Blinded, bullied, impoverished. Surrounded by calamity. Role models? His mother: an enigma. Long gone by the time he could walk. His father: a well-meaning loser who paid for his greatest moment of courage when a bullet splattered his brains across a grimy alley wall. His teacher. A gruff, foul-mouthed warrior who showed him the beauty in his dark world, then dismissed him as a wretched failure. His love life? Nothing short of disastrous. He's got all the makings of a villain. He's a natural born rascal. A mischief-maker, a scrapper. He's a liar, who wears a mask to betray the solemn oath he made to his father a thousand times. He's a dangerous adept, gifted with a nearly superhuman talent for violence. He's a loner, a sinner, a lawyer who breaks the law. And the there's that wicked temper of his.

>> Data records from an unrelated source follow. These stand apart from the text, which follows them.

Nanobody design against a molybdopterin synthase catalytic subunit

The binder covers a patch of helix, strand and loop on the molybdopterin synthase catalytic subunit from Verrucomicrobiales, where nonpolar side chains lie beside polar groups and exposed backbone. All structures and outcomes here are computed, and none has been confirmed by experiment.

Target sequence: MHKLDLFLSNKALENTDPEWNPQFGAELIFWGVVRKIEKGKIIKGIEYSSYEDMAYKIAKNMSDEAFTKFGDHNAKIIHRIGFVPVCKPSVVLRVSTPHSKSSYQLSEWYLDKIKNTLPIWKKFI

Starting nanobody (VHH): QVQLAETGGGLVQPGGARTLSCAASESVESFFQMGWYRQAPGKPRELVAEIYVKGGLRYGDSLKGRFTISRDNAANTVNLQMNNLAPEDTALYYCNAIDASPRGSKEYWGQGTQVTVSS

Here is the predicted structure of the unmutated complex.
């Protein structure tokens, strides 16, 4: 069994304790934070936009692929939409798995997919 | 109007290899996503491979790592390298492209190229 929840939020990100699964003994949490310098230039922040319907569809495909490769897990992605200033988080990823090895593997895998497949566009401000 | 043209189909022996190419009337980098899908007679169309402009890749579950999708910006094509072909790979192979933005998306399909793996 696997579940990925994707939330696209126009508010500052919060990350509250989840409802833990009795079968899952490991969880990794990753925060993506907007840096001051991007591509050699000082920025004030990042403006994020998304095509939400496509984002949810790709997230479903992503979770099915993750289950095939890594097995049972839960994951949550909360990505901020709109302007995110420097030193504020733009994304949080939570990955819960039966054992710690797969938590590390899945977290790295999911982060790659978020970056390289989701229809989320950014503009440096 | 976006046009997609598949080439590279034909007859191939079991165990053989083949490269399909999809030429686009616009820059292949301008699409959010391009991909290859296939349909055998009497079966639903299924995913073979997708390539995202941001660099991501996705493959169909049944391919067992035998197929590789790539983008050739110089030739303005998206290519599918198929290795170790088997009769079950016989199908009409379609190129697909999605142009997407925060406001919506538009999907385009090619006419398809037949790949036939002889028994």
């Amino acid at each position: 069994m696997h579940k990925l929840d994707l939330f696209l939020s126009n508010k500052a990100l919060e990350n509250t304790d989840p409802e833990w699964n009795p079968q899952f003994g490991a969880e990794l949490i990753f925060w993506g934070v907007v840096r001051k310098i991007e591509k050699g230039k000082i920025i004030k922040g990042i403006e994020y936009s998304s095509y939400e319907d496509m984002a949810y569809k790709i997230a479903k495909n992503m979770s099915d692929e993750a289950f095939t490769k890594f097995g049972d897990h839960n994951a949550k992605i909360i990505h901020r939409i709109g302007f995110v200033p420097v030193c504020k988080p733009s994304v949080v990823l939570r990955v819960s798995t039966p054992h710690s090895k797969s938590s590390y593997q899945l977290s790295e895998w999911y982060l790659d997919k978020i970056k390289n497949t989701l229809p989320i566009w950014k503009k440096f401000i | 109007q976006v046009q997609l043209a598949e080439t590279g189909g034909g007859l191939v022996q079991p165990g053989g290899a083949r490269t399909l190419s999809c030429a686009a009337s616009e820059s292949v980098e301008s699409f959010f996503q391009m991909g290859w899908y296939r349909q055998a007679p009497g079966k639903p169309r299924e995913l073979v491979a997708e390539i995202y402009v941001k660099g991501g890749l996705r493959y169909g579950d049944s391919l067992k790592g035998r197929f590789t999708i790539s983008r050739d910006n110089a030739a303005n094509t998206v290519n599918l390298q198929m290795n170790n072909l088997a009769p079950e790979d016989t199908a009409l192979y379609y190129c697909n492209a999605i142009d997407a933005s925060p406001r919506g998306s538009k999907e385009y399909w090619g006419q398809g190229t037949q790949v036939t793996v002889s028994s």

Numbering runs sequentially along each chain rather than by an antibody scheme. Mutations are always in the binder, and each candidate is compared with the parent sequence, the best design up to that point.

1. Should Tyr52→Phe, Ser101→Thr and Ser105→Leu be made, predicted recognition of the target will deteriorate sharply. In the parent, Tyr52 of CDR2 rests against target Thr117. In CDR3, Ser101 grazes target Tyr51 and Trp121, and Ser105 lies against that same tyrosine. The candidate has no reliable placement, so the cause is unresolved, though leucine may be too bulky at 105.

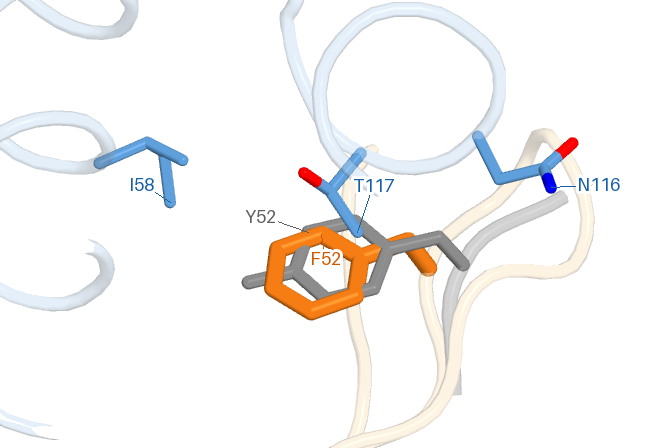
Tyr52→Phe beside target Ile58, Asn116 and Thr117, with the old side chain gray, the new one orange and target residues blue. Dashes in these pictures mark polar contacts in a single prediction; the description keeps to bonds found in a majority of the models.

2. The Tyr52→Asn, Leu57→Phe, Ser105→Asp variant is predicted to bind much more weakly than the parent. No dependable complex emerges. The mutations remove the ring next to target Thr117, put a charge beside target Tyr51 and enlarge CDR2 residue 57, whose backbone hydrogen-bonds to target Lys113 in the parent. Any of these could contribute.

He's got every excuse in the world. And within him are the makings. But Matt Murdock is no villain. And no victim. There's something strong inside him, passed from unknown mother and doomed father to son. Something tested by tragedy. Tempered by conscience. Honed by discipline. Something that holds back the bloodthirsty beast within and forces it to serve the cause of justice. Most of the time, anyway. Of course his quest is a tortured one, fraught with failure and guilt and pain. It has to ne that way. Nothing ever comes easy for Matt Murdock. But every ordeal is another step in his crooked path from naughty little street kid to improbably champion. A tortured quest. One that leaves him far from perfect. He may never join the holy order his teacher hinted at. But he will do the best he can, this hero.

He'll fight the bullies till the day he dies.

Life doesn't always go like you planned it. I've got a pretty good job, still single with no kids (to my knowledge) and my apartment doesn't allow pets but I still strive to be the best me I can be. Just like Matt Murdock. And if that's the only lesson I've learned from reading comics then that's fine by me.